ALS progresses quickly. Within a month of diagnosis, Adox had to use a cane to walk; weeks later, he relied on a walker, and then a wheelchair. The fast advancement of the disease is one of the most difficult parts—not just for the people who have it, but for those who love them, too.
“In some way I’ve always been a caregiver for Dave, just because I feel like spouses are often that way with each other,” says Adox’s husband Danni Michaeli, who’s a psychiatrist. “His motor functioning is profoundly impaired. But his sensory functioning is completely normal…he can feel every itch. Every itch that you cannot scratch, somebody has to do that for you.”

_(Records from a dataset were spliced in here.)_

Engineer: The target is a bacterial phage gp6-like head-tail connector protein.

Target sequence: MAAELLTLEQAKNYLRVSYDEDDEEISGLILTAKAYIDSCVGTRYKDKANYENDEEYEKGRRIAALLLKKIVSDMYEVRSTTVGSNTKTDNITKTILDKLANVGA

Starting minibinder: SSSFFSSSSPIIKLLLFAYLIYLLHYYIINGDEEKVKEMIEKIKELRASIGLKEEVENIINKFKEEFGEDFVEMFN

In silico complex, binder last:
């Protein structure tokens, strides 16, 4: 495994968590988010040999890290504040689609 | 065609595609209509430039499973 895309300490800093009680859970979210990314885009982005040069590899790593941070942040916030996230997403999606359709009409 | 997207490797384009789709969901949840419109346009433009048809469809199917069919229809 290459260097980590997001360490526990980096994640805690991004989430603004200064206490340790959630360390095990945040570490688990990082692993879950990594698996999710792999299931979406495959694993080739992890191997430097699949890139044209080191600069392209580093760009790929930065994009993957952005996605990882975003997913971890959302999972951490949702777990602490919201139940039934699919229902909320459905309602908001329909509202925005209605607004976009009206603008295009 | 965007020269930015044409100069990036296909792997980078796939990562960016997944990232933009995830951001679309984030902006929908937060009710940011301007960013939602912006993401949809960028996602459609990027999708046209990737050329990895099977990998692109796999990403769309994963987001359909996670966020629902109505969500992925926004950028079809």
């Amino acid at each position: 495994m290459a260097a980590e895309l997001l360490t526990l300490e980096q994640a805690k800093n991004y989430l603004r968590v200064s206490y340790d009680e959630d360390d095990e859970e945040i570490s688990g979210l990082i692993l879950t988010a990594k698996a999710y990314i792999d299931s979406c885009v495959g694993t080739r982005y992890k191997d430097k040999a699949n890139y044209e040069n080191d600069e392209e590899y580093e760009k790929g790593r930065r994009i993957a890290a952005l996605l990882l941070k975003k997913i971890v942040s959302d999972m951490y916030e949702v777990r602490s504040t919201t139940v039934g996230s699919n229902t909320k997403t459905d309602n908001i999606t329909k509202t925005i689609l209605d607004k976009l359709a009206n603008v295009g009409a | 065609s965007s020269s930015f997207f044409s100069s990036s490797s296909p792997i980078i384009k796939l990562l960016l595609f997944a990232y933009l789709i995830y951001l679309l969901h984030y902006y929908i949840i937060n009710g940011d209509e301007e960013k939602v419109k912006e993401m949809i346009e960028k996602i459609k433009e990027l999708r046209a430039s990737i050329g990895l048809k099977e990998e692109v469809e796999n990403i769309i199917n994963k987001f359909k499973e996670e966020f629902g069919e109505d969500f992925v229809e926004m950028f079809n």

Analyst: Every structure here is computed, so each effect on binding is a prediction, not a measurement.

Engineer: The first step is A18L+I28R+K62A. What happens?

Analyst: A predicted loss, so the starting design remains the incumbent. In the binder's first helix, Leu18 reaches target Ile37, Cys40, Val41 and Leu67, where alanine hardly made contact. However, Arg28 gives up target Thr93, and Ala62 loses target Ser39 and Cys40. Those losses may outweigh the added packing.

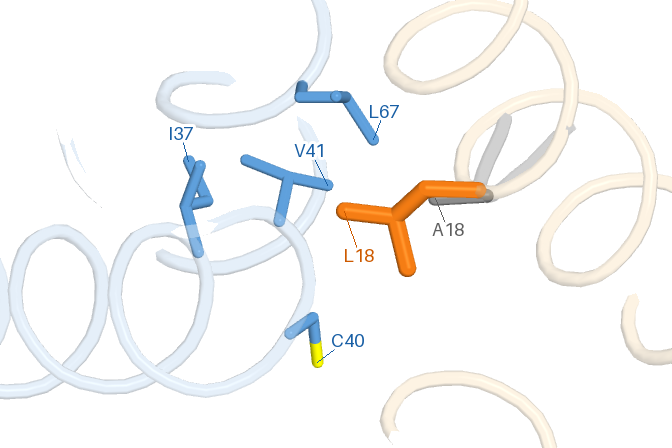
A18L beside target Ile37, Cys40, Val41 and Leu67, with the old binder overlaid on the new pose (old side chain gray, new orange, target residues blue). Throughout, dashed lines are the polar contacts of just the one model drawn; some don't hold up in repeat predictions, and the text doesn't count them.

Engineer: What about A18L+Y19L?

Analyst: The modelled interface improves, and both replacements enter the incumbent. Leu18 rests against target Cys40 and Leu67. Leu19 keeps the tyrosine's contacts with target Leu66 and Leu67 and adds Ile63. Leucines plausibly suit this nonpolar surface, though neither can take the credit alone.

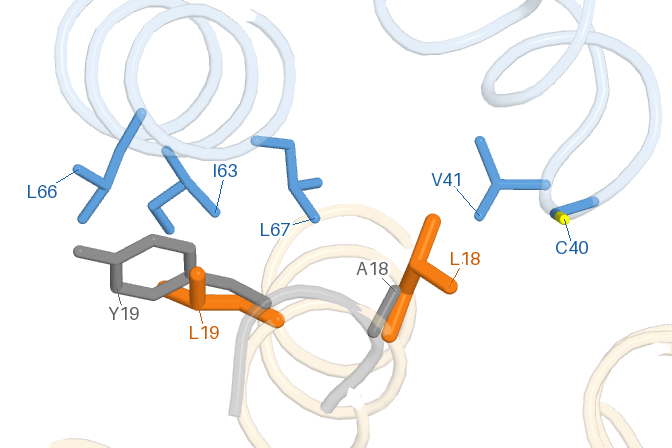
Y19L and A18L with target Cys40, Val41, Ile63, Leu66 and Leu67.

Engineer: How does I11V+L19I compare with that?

Adox and Michaeli, who live together in South Orange, New Jersey with their one-year-old son Orion, shared their story with photographer Abby Kraftowitz, who began filming and photographing them in 2015. “I was inspired by their capacity to celebrate life and love in the face of this disease,” Kraftowitz says. “You enter their house, and you feel it everywhere. They created that for themselves.”
Despite his illness, Adox remains positive. “Things happen in life to everybody, but you have a choice in how you want to tell the story of those events,” he says. “I think that’s the most powerful tool to have as a person: to know that you’re able to create the story of you. It’s not just given to you by what happens.”
Since the filming of this video, Adox’s situation has progressed. He now can only use his eyes to communicate, and his vision is declining.